**PROVIDED MATERIAL**
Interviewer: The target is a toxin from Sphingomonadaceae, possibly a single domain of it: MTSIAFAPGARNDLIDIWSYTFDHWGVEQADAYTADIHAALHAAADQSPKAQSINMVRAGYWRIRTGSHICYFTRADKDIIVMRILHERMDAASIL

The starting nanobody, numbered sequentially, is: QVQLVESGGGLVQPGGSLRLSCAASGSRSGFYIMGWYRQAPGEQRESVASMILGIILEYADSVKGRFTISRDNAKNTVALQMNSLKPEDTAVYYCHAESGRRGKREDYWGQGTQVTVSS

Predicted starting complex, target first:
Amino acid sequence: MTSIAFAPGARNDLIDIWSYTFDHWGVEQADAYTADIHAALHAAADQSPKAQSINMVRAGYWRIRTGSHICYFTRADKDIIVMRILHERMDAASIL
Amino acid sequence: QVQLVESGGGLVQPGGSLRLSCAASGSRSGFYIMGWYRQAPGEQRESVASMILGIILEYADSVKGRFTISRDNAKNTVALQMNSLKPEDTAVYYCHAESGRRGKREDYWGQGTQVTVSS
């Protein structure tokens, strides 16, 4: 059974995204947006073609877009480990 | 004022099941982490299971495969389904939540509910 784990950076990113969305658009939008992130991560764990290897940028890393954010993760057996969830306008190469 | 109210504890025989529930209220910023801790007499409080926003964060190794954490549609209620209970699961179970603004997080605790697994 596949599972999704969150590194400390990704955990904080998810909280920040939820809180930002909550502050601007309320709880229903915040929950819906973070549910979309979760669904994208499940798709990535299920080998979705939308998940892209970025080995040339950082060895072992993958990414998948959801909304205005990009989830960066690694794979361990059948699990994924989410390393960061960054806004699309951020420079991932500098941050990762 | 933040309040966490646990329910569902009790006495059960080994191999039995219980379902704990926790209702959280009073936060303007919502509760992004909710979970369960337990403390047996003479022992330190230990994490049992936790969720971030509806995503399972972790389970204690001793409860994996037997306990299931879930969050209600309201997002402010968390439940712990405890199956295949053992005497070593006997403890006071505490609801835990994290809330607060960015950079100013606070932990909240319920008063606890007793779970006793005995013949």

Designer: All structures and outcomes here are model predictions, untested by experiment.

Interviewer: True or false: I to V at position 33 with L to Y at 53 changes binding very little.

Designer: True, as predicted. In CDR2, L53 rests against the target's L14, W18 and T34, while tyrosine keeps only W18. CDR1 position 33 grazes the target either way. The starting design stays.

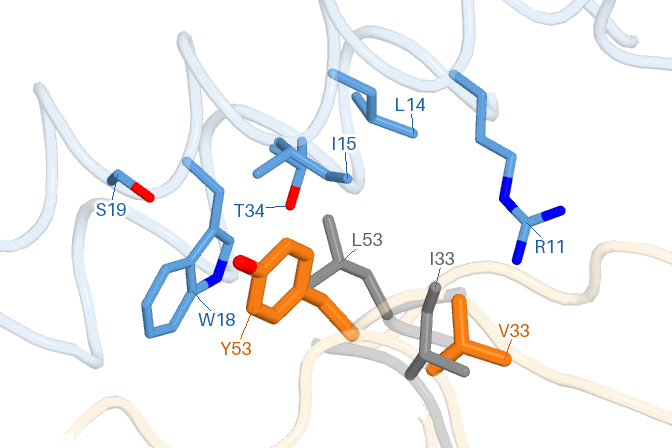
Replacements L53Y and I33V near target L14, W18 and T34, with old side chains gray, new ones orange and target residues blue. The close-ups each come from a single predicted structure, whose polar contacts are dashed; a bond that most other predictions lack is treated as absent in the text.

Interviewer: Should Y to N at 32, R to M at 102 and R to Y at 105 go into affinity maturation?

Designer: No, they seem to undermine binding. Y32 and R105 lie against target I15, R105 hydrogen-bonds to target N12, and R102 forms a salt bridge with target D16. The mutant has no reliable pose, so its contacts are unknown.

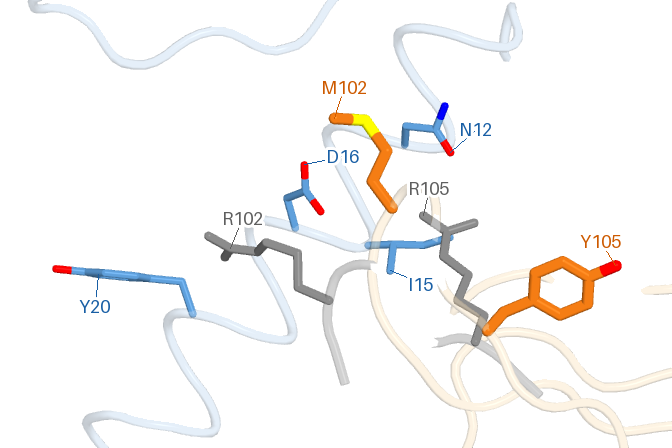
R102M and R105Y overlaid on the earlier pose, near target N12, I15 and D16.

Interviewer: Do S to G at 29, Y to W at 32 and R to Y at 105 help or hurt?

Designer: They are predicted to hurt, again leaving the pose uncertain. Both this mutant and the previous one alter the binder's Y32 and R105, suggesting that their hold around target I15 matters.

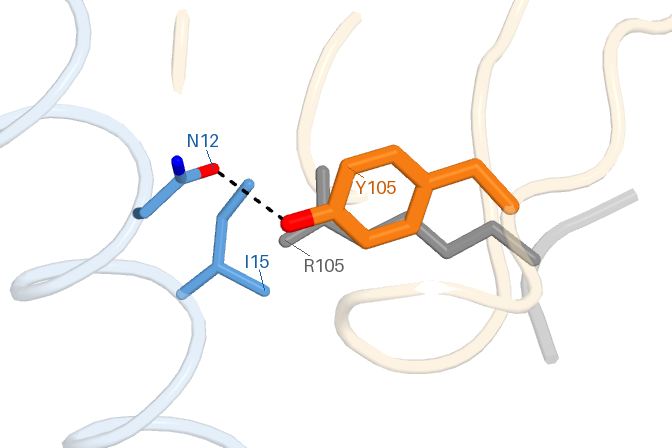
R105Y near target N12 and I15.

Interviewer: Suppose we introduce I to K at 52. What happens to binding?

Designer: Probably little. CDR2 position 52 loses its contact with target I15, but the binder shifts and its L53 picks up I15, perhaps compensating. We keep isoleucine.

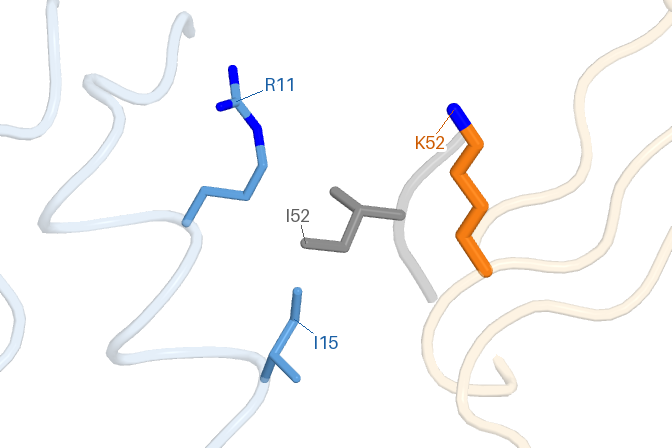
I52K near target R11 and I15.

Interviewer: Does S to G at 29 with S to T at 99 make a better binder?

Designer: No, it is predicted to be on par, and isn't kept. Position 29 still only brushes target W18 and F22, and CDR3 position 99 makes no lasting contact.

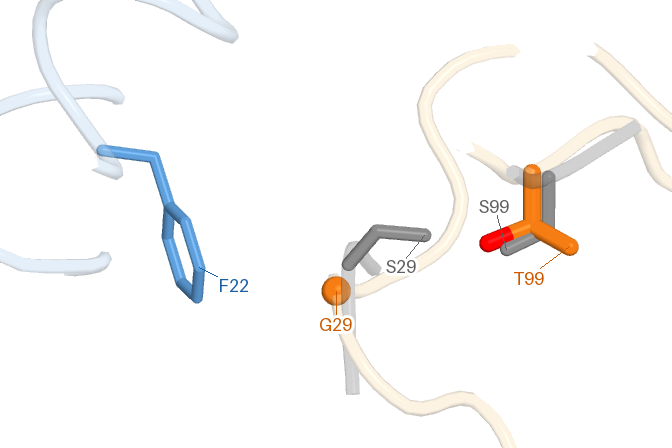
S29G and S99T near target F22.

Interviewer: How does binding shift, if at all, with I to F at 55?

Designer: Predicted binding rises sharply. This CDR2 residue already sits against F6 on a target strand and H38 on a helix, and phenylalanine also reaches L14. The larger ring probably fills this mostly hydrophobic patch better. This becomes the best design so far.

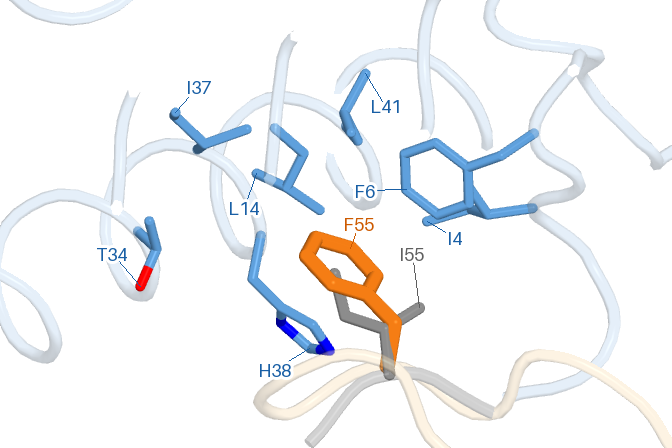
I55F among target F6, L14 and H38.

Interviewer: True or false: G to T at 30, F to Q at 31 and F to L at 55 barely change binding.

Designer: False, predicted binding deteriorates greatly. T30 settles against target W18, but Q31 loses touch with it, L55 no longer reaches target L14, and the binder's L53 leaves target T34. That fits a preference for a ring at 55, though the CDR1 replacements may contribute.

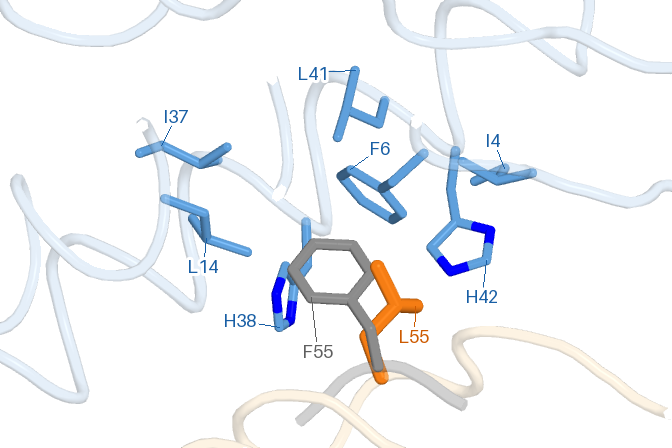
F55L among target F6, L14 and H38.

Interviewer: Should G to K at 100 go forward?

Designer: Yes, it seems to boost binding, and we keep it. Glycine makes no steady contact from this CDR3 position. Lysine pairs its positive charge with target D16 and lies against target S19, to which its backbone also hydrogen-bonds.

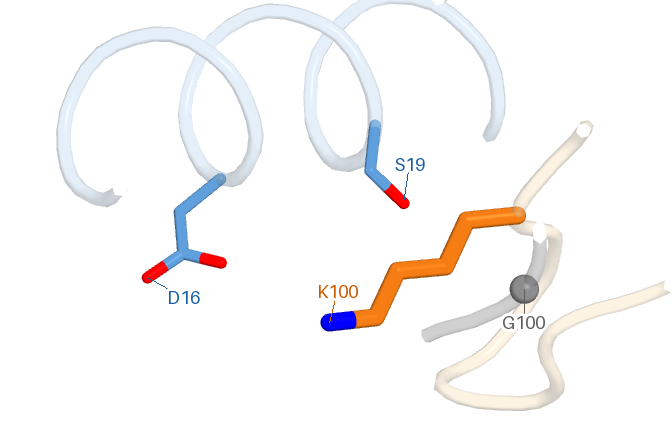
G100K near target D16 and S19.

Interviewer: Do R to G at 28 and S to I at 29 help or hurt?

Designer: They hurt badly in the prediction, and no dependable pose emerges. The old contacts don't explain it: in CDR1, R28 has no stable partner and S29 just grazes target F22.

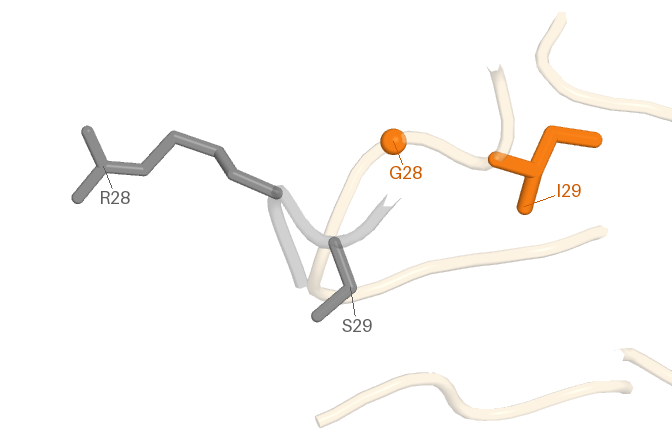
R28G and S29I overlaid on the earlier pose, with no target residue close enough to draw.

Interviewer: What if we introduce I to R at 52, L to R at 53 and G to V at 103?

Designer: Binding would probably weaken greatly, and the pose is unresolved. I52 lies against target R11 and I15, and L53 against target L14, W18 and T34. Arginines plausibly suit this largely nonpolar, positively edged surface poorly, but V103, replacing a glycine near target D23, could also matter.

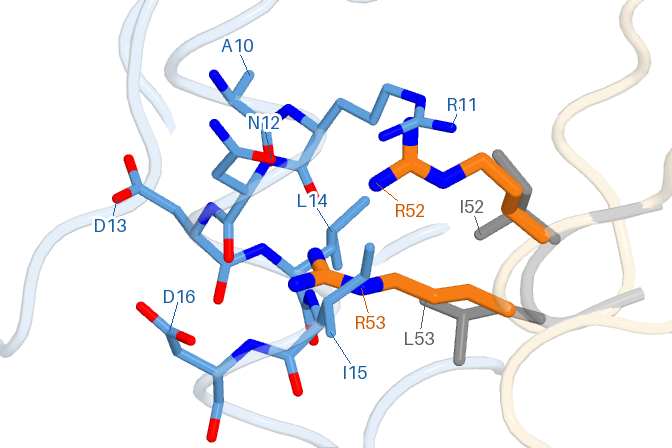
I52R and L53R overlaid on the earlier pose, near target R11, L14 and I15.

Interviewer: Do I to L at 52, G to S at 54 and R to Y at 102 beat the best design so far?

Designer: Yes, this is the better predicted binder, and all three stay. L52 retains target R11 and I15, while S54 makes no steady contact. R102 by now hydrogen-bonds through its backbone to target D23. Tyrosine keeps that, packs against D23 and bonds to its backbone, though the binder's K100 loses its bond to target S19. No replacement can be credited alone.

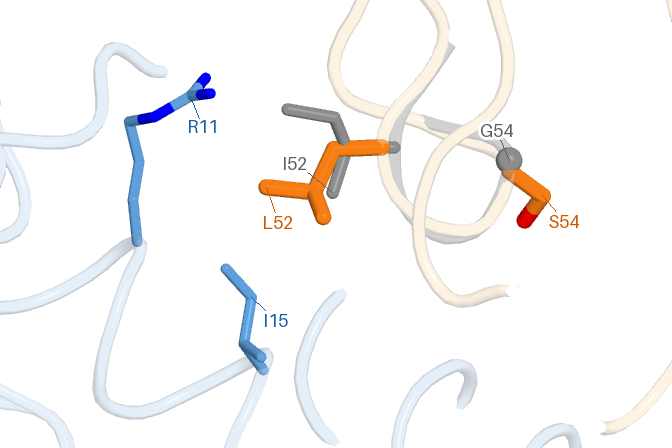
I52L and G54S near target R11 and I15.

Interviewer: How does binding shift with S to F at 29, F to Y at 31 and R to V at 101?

**EXERCISE**
From the material above, copy out every line bearing the string "overlaid".

**WRITTEN RESPONSE**
R102M and R105Y overlaid on the earlier pose, near target N12, I15 and D16.
R28G and S29I overlaid on the earlier pose, with no target residue close enough to draw.
I52R and L53R overlaid on the earlier pose, near target R11, L14 and I15.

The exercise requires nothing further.